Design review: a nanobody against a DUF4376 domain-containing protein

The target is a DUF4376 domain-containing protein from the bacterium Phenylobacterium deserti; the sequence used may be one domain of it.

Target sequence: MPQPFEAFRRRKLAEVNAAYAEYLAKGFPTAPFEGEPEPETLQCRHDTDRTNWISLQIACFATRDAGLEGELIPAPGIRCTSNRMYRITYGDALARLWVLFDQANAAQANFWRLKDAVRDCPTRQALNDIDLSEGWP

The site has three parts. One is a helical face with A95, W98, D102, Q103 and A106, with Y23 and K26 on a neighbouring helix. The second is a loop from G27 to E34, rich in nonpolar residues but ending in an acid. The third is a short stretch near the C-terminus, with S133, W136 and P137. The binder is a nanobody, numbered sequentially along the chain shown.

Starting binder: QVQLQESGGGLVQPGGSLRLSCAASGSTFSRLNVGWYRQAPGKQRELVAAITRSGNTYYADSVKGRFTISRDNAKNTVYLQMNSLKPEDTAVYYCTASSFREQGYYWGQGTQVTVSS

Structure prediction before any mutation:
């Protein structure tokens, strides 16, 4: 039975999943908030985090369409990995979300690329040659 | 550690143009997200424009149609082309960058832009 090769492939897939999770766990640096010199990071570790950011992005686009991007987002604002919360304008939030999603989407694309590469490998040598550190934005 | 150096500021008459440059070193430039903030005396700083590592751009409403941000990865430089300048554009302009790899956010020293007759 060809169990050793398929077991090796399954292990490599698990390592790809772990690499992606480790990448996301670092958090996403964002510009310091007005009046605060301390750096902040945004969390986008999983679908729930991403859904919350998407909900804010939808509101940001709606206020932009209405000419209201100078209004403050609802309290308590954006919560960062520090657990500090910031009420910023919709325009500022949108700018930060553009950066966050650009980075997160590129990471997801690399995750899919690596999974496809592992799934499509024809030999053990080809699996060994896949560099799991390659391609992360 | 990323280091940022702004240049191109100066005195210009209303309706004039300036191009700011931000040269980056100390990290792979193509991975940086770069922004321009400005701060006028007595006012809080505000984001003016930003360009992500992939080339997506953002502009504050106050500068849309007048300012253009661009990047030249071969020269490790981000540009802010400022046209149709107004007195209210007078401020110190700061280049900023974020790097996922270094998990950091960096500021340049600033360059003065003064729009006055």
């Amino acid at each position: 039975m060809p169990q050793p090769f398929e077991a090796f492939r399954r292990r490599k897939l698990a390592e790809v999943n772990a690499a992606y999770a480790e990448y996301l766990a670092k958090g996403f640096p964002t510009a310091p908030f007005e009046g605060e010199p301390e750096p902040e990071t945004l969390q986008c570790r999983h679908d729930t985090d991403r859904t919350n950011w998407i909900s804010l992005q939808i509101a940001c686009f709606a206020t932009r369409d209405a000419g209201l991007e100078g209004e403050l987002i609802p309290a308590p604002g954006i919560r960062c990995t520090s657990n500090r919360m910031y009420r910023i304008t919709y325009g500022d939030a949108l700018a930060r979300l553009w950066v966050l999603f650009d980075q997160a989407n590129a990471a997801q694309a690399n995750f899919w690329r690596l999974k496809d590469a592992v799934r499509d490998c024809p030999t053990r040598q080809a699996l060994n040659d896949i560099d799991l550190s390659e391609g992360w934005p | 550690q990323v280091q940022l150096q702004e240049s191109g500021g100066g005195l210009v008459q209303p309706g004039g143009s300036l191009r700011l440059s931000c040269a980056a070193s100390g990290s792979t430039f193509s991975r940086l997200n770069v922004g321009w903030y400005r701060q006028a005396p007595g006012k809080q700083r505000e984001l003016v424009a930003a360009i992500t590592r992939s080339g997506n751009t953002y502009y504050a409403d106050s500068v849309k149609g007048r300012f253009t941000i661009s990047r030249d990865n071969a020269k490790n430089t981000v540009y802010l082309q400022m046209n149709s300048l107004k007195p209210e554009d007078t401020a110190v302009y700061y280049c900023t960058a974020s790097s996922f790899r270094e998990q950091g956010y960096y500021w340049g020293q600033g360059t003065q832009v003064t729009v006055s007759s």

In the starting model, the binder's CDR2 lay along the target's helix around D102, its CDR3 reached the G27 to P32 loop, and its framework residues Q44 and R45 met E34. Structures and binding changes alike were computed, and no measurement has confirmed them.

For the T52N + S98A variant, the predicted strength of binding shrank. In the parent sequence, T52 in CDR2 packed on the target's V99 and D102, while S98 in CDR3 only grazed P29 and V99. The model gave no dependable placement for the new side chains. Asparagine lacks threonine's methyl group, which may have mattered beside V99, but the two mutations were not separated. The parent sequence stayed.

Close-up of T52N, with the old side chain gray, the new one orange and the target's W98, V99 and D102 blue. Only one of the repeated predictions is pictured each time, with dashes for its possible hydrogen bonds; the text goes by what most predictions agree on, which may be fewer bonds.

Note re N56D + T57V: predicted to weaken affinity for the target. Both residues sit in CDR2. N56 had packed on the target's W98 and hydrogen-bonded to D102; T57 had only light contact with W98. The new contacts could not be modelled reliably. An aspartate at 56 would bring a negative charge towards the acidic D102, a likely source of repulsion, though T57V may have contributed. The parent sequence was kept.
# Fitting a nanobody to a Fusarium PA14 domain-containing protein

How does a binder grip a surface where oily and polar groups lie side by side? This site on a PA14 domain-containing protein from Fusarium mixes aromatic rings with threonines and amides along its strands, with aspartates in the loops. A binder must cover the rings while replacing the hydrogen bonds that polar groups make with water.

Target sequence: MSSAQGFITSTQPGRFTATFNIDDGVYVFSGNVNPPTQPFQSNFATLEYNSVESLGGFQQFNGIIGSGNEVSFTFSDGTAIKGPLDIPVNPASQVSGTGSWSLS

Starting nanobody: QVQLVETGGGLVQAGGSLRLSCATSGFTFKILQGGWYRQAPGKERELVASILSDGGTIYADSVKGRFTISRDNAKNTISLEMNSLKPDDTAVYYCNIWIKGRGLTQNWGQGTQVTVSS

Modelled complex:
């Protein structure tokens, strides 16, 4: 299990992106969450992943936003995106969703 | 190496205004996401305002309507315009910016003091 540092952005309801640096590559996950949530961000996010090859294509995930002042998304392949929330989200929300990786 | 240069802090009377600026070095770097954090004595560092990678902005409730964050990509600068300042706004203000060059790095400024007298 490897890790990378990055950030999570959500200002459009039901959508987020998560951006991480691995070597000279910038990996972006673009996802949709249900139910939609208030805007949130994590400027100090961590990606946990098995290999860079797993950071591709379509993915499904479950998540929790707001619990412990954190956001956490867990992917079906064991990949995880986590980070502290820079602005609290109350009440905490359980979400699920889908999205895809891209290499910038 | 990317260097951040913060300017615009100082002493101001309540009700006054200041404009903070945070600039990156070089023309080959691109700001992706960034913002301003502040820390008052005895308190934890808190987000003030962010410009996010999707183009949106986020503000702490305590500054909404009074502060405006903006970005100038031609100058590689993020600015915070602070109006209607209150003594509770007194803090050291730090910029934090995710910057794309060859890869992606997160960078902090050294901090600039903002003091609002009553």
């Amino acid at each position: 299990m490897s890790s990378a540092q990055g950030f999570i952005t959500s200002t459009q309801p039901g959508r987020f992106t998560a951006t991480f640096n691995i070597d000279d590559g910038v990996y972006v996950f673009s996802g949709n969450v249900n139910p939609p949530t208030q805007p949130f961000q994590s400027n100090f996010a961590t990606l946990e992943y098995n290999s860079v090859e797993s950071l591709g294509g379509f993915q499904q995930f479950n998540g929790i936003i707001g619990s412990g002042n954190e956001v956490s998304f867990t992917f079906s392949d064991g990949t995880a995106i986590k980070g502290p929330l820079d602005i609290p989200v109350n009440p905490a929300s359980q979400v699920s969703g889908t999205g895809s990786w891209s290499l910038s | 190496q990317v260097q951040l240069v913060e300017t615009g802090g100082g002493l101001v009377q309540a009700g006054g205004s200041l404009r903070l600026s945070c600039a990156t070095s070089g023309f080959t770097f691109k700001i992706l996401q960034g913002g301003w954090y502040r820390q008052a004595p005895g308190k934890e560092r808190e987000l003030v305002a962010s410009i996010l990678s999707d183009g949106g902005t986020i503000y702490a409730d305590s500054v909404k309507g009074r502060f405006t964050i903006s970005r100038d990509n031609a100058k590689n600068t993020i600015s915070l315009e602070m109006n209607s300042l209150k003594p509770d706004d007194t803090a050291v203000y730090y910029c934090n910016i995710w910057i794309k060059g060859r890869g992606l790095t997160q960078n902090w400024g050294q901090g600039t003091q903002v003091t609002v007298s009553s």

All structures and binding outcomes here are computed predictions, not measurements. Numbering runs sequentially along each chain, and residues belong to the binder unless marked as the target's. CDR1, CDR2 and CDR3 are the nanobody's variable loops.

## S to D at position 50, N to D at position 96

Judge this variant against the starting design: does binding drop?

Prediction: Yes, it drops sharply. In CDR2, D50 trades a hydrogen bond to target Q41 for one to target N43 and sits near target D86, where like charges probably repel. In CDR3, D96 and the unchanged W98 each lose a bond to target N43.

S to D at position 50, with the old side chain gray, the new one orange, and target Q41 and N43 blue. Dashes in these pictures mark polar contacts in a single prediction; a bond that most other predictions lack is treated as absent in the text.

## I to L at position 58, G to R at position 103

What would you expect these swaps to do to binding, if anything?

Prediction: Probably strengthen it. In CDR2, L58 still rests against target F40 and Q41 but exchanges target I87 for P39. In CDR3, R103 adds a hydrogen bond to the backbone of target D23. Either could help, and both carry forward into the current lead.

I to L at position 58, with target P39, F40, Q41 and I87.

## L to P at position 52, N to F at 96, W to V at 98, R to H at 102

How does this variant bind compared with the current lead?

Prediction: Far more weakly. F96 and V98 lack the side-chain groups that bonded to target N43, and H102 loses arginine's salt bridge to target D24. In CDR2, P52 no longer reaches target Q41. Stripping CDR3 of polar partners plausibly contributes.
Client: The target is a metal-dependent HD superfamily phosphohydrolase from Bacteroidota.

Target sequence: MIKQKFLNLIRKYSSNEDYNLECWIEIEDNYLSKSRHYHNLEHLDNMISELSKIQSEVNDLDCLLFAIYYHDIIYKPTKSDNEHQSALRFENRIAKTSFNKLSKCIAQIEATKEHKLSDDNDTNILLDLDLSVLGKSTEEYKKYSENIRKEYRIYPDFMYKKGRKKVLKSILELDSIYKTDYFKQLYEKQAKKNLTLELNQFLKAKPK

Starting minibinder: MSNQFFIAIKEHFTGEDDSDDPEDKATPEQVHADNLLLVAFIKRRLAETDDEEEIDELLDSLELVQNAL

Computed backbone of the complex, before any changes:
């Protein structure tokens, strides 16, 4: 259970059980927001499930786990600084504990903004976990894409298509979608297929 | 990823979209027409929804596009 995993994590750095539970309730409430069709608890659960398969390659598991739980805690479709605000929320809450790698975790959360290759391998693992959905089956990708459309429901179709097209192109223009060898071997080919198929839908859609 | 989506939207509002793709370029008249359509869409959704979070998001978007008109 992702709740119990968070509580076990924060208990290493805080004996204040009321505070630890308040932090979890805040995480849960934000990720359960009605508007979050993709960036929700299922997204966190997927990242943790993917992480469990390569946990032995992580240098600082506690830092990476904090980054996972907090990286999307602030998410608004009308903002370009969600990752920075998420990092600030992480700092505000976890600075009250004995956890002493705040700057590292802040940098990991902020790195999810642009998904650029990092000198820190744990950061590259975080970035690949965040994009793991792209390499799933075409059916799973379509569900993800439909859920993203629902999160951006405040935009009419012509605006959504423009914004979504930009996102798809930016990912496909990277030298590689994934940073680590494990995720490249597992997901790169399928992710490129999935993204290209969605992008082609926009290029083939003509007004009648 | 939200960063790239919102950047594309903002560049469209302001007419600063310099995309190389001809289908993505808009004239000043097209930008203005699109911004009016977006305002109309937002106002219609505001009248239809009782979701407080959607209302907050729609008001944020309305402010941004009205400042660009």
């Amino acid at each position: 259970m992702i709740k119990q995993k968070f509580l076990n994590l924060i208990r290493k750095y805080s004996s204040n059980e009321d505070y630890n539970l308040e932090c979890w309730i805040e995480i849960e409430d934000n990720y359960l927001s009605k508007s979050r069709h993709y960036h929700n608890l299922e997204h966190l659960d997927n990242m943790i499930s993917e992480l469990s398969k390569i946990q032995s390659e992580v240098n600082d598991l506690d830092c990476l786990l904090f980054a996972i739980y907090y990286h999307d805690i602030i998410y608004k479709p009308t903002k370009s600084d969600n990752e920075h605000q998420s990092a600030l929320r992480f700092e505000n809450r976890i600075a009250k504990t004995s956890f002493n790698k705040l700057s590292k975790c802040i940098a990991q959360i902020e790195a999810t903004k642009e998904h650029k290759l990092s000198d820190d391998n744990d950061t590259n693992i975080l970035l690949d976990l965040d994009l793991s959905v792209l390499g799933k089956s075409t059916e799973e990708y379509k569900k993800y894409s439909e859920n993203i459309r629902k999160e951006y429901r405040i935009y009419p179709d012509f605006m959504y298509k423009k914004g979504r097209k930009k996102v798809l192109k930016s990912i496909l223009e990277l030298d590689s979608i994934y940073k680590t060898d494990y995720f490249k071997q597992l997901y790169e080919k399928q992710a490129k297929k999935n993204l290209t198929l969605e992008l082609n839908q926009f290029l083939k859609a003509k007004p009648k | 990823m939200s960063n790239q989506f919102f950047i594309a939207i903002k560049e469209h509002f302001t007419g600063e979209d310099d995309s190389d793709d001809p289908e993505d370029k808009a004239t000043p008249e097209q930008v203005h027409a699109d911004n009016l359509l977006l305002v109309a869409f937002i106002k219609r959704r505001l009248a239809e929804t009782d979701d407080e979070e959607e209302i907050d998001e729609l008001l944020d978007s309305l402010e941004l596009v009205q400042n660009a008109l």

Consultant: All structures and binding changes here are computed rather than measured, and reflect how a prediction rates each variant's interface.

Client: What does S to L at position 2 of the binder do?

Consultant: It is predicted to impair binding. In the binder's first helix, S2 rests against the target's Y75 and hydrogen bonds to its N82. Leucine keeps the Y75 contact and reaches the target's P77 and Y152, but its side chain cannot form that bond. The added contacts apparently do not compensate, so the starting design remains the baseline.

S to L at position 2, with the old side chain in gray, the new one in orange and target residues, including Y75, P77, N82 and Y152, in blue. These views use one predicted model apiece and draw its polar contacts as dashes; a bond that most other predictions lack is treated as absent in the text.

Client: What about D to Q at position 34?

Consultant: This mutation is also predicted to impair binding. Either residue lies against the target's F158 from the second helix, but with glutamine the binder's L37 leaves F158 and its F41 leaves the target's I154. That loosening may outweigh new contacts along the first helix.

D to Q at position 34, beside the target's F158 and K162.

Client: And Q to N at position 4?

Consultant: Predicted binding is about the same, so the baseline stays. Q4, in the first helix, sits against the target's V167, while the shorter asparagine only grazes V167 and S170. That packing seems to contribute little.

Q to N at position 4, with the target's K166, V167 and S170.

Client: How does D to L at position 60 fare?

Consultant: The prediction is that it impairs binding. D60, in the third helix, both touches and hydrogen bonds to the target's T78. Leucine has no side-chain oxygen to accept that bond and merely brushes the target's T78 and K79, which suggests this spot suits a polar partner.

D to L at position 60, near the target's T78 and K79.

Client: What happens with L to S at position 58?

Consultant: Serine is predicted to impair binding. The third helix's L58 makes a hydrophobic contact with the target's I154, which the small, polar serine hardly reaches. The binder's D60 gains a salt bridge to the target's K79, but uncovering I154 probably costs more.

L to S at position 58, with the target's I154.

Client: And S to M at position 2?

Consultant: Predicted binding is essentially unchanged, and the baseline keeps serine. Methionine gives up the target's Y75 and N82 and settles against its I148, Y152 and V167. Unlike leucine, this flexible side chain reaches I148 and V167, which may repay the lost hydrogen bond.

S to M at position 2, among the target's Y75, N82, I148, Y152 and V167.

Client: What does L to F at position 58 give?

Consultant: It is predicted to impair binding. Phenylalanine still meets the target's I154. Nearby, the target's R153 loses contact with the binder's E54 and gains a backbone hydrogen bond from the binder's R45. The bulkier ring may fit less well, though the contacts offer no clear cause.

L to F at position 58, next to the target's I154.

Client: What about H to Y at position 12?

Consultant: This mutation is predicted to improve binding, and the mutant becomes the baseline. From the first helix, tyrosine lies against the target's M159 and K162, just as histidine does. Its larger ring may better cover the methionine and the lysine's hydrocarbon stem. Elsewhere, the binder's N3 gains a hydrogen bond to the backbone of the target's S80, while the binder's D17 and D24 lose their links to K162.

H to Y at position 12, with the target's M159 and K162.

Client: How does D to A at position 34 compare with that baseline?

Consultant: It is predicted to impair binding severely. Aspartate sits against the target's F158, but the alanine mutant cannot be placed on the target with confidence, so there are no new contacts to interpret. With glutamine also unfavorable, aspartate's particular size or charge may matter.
..............................
◆ About this task ◆
Please transcribe the material line by line, exactly, from its opening line through the line that contains "The site has".

◆ Finished exercise ◆
Design review: a nanobody against a DUF4376 domain-containing protein

The target is a DUF4376 domain-containing protein from the bacterium Phenylobacterium deserti; the sequence used may be one domain of it.

Target sequence: MPQPFEAFRRRKLAEVNAAYAEYLAKGFPTAPFEGEPEPETLQCRHDTDRTNWISLQIACFATRDAGLEGELIPAPGIRCTSNRMYRITYGDALARLWVLFDQANAAQANFWRLKDAVRDCPTRQALNDIDLSEGWP

The site has three parts. One is a helical face with A95, W98, D102, Q103 and A106, with Y23 and K26 on a neighbouring helix. The second is a loop from G27 to E34, rich in nonpolar residues but ending in an acid. The third is a short stretch near the C-terminus, with S133, W136 and P137. The binder is a nanobody, numbered sequentially along the chain shown.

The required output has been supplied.